Antara pernikahan paksa, cinta terlarang, dan pengkhianatan sahabat… akankah Amara menemukan jalan keluar atau justru tenggelam semakin dalam?
Karya ini diterbitkan atas izin NovelToon funghalim88@yahoo.co.id, isi konten hanyalah pandangan pribadi pembuatnya, tidak mewakili NovelToon sendiri
BAB 16 API DI KAMPUS
Pagi itu udara kampus terasa lebih panas daripada biasanya. Amara baru turun dari mobil ketika suara bisik-bisik langsung menyerbu. Sejumlah mahasiswa memandangnya sambil berbisik, sebagian dengan tatapan kasihan, sebagian dengan cibiran terang-terangan.
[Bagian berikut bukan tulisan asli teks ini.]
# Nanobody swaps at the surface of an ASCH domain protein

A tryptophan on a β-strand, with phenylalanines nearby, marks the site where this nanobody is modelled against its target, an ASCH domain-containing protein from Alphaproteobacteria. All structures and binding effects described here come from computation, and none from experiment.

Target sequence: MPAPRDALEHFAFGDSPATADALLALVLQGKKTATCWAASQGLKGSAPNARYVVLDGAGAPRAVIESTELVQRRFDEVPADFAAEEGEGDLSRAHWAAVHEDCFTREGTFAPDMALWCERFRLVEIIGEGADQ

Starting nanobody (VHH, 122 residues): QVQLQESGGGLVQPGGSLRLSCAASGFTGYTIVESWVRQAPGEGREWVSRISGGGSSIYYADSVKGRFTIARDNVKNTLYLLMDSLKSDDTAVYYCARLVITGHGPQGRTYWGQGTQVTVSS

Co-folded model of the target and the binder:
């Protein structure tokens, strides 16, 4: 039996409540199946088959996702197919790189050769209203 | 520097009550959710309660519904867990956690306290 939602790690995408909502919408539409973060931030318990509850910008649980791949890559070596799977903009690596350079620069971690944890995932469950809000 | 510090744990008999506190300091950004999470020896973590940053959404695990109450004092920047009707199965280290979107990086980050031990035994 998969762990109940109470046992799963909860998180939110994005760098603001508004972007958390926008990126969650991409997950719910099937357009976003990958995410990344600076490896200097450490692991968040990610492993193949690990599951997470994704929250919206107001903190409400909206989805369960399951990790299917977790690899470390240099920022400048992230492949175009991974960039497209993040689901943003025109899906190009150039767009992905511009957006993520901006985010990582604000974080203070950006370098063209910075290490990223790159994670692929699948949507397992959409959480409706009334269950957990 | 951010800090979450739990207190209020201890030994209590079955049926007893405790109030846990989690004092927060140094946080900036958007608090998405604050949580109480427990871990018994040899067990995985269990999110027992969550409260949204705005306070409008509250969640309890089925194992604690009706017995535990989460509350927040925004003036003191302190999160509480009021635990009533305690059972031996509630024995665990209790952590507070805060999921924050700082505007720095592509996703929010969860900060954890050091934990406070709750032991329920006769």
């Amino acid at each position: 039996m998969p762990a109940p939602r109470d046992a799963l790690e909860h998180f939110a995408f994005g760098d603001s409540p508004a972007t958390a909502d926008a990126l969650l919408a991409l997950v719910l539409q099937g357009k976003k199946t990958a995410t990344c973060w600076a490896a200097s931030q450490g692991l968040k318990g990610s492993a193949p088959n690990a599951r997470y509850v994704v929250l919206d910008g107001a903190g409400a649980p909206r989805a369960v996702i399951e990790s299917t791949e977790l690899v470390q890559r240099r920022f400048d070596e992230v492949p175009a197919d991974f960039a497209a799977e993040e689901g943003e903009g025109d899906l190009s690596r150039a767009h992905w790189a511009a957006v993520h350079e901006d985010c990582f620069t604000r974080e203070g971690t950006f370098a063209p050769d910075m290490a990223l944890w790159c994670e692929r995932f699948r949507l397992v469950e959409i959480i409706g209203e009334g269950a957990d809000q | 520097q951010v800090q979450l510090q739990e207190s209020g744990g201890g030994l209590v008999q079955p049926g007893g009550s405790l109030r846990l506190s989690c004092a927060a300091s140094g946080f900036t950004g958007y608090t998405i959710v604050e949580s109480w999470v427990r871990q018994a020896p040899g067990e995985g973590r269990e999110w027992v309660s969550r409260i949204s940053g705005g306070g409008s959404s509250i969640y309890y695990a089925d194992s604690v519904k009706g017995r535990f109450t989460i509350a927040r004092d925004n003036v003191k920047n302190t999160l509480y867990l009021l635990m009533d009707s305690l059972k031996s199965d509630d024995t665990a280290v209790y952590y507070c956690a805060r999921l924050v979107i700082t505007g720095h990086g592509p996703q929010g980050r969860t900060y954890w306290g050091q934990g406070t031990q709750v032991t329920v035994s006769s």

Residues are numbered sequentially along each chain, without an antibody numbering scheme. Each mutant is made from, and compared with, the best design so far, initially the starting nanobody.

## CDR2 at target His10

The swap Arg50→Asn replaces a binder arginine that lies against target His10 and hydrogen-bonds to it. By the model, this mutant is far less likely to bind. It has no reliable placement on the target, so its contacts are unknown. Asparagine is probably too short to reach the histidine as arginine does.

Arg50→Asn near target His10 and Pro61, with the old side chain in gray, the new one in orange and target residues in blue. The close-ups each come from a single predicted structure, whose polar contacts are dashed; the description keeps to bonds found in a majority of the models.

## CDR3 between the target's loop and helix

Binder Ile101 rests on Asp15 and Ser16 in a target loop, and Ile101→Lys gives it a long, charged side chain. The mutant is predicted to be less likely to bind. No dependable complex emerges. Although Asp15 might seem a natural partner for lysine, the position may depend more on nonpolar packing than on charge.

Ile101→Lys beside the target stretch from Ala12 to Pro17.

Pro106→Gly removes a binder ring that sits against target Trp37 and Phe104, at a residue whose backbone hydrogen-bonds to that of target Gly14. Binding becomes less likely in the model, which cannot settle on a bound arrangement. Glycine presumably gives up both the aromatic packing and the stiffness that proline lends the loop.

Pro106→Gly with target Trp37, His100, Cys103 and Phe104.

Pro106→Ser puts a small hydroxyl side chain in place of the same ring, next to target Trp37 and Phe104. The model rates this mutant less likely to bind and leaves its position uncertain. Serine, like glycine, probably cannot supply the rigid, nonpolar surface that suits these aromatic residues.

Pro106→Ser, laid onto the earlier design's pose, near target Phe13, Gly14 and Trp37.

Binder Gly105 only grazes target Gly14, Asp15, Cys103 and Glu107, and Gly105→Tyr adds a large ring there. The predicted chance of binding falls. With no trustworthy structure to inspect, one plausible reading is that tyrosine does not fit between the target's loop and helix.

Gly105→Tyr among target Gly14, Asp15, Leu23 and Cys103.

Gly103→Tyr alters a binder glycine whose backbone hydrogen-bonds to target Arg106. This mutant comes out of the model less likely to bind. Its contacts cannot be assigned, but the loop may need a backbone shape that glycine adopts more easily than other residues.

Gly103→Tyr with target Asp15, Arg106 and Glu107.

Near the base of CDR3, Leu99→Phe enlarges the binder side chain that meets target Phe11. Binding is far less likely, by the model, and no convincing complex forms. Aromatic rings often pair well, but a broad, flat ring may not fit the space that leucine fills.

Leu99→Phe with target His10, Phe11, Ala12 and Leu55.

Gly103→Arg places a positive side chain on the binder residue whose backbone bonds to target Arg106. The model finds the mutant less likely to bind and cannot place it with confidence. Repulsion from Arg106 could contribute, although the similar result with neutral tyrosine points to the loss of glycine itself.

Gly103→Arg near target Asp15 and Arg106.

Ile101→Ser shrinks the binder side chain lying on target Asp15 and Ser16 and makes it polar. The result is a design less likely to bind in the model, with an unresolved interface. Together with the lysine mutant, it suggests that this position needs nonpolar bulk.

“Ada artikel baru di forum,” kata seorang mahasiswa dengan nada cukup keras agar terdengar. “Katanya program yayasan cuma pencitraan. Pake barang bekas, katanya murahan.”
Amara menegakkan tubuh. Ia tahu ini pasti ulah pihak yang tidak ingin ia berhasil—entah Meylani, entah Selvia, atau keduanya. Namun ia menolak menunjukkan kelemahan.
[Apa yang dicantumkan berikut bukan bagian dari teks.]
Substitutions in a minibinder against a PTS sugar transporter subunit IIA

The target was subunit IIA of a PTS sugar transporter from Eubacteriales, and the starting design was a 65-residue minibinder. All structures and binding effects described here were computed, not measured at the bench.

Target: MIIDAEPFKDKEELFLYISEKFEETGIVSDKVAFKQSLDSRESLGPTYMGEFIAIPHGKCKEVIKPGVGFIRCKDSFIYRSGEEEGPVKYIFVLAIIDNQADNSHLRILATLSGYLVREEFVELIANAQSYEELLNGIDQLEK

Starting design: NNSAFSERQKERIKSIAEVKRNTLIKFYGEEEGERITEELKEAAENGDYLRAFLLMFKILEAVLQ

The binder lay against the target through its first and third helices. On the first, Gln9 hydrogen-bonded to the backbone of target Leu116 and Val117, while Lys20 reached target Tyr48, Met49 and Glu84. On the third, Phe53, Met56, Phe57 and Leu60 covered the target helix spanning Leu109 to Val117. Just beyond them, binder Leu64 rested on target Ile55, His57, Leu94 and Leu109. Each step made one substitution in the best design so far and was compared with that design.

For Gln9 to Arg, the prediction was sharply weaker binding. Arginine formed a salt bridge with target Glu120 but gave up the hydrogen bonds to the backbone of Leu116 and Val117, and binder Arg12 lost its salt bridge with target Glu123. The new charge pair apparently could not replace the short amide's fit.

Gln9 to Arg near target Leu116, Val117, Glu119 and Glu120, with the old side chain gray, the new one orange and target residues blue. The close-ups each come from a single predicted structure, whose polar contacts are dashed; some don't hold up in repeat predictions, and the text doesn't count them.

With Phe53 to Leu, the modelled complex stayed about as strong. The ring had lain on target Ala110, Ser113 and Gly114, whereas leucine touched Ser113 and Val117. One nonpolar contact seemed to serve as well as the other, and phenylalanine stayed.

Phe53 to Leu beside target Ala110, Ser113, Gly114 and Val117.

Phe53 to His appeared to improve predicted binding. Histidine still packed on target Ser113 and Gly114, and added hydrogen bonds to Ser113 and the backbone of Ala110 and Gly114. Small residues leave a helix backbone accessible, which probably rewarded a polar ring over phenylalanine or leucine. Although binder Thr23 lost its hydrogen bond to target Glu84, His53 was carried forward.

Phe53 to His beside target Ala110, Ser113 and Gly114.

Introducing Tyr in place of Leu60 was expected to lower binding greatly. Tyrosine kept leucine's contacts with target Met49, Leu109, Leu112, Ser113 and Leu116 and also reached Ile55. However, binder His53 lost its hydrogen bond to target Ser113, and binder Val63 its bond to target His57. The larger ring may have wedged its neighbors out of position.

Di kelas, dosen membuka pelajaran dengan suara dingin. “Sebelum kita mulai, saya ingin menegaskan. Mahasiswa harus menjaga nama baik kampus. Saya tidak akan menoleransi siapa pun yang membuat keributan publik.”
Tatapan beberapa mahasiswa langsung mengarah pada Amara. Ia menunduk, mencatat dengan tenang. Namun Selvia tidak membiarkannya diam.
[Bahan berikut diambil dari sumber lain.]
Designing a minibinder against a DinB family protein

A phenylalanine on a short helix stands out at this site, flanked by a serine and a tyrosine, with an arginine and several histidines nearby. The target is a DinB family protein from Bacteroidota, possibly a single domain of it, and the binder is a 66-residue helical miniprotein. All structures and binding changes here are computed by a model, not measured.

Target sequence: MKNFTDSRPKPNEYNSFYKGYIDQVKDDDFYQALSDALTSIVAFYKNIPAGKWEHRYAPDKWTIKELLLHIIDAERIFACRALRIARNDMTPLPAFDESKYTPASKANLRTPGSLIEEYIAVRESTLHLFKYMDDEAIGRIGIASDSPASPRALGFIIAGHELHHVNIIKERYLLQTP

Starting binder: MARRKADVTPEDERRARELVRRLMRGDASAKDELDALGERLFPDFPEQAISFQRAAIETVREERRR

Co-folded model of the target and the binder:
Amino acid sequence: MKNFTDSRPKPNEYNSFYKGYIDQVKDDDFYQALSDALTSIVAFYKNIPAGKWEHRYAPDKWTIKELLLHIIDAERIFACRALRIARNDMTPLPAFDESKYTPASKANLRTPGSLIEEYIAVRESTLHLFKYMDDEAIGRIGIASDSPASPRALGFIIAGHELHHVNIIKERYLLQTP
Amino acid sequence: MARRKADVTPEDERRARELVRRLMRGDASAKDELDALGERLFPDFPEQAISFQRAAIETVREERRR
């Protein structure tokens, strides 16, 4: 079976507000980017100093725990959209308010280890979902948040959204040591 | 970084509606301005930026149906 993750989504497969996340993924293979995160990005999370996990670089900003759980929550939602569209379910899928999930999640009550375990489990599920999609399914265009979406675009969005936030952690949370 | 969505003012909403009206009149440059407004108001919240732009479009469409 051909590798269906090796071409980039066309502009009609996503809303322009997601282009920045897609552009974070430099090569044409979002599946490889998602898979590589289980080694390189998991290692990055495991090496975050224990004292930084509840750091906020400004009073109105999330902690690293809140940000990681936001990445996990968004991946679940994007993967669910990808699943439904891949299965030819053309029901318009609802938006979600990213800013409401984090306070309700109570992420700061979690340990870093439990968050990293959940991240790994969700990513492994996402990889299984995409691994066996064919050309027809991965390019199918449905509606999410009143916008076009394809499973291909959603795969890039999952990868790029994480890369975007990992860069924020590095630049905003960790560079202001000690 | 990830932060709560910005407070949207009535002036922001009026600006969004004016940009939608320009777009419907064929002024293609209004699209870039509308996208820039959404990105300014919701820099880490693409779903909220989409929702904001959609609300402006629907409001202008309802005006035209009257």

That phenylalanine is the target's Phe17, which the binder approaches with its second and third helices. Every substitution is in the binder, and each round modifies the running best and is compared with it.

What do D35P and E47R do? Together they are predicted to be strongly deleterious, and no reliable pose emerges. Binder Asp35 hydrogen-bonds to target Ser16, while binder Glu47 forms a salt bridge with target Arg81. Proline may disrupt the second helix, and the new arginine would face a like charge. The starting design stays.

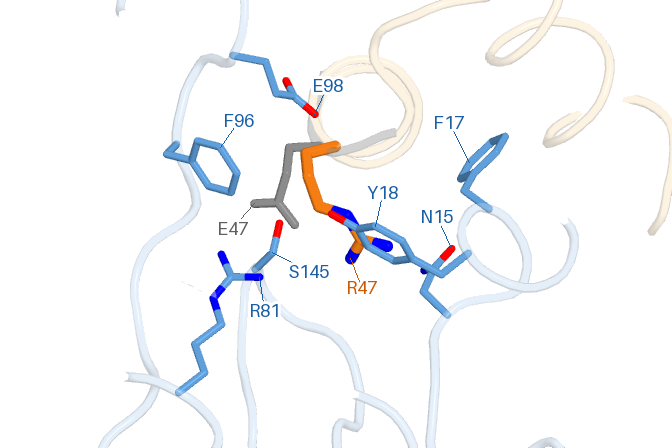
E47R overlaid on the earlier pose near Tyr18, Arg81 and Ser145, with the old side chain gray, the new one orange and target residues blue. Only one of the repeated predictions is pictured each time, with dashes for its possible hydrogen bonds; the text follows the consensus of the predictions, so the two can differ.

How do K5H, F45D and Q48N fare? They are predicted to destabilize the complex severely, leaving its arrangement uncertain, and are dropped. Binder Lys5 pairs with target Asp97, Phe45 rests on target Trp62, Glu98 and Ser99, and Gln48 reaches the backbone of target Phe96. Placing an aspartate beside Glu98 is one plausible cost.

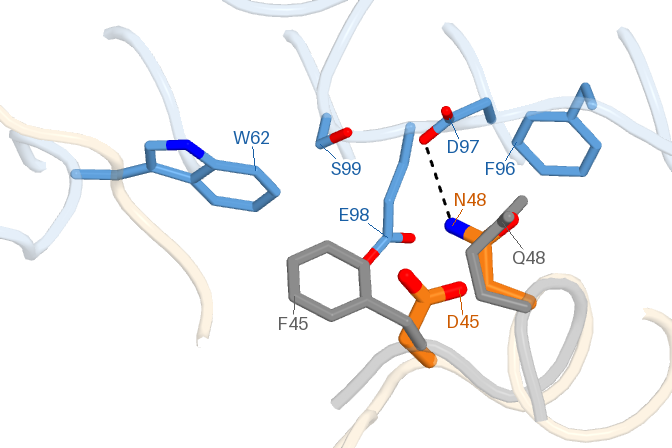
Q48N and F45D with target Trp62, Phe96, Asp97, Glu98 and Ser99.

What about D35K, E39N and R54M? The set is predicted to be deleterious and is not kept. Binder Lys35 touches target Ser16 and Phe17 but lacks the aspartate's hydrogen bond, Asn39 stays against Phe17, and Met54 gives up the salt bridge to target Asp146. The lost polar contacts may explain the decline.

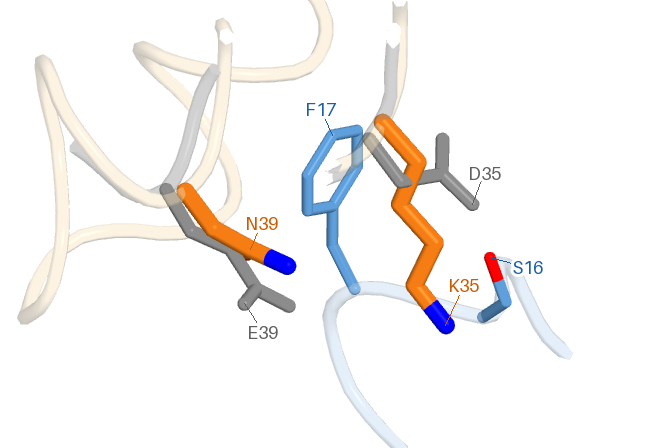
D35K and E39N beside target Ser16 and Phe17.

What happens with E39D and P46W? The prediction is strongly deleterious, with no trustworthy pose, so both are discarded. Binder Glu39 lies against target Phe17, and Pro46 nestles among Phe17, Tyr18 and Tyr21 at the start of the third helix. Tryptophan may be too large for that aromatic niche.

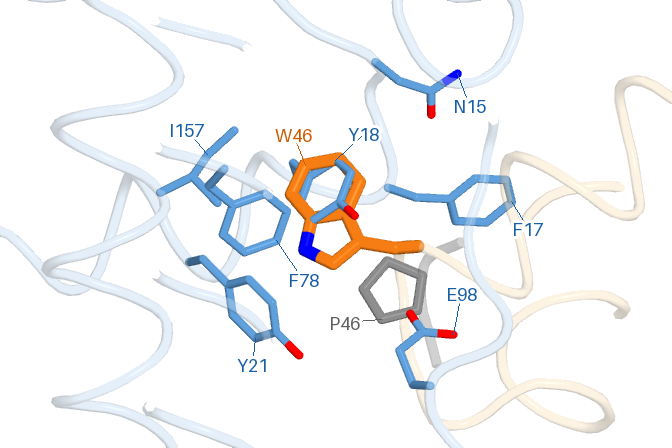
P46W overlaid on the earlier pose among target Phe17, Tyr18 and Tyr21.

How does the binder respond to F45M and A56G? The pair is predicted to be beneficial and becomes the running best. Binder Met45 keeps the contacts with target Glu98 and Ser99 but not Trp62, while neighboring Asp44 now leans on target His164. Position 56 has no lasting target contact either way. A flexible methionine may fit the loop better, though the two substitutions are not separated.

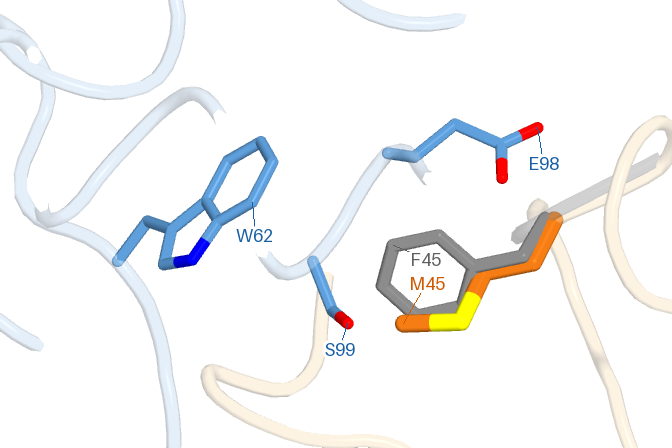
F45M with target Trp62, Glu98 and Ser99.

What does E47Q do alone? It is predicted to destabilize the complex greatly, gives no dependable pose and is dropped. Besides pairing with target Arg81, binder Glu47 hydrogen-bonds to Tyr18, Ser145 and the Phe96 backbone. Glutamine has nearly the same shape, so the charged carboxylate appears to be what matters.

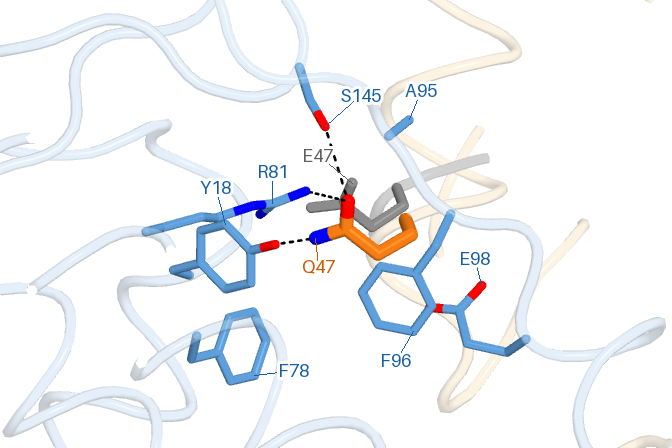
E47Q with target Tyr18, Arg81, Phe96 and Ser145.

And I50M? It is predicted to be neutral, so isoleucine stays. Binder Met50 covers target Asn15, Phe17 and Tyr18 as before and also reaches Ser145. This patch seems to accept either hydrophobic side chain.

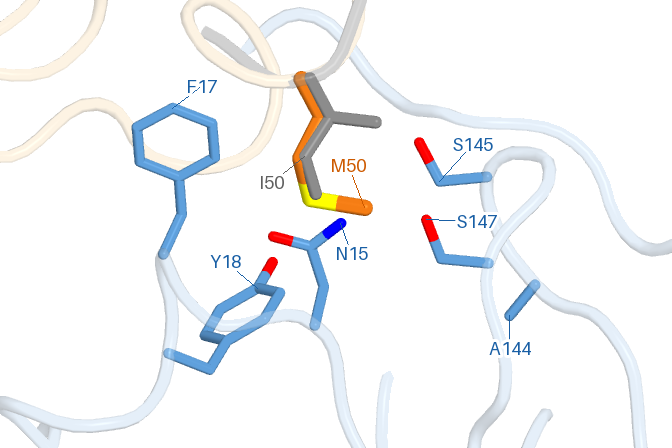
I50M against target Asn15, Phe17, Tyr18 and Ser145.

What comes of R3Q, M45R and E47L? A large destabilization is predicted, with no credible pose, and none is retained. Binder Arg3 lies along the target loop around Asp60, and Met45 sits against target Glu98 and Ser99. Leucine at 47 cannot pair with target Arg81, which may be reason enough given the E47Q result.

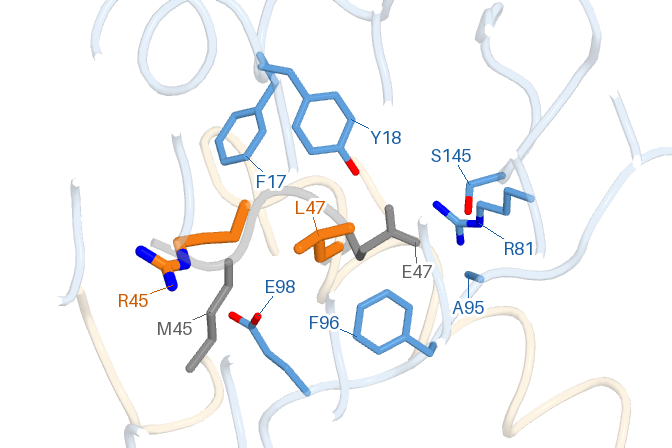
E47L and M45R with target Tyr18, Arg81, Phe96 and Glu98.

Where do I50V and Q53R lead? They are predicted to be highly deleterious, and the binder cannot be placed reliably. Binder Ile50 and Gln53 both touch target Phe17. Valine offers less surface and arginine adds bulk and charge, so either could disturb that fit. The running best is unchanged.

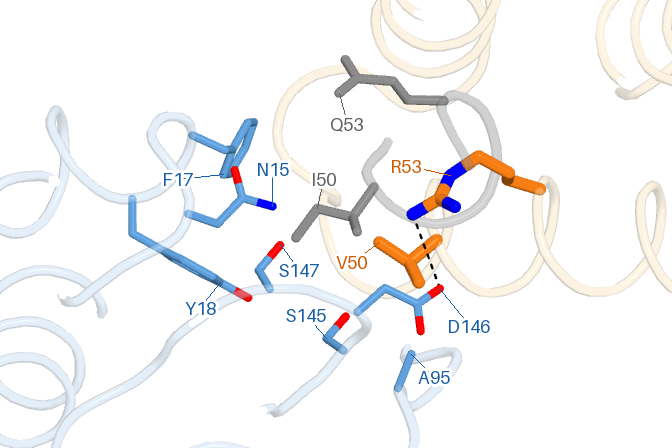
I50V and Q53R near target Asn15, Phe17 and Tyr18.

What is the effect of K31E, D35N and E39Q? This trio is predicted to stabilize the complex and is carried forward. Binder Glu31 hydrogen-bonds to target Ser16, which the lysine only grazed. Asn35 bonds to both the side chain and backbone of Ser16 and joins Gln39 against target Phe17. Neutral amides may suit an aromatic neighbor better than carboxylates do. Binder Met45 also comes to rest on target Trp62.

“Pak, bagaimana dengan mahasiswa yang memanfaatkan nama keluarga kaya untuk tampil di media? Apakah itu tidak termasuk keributan publik?” suaranya lantang, penuh racun.
Beberapa mahasiswa terkikik. Dosen hanya berdeham, tidak memberi jawaban jelas. “Fokus ke materi. Kita lanjut.”
Namun efek sudah terasa. Amara tahu, kata-kata Selvia meracuni suasana kelas sepanjang hari.
Jam istirahat, Amara berjalan menuju kantin. Belum sempat duduk, Selvia datang bersama beberapa temannya.
“Wah, Nyonya besar datang,” ejek salah satu temannya.
“Boleh dong foto bareng, buat bukti kita makan satu kantin dengan istri konglomerat,” tambah yang lain.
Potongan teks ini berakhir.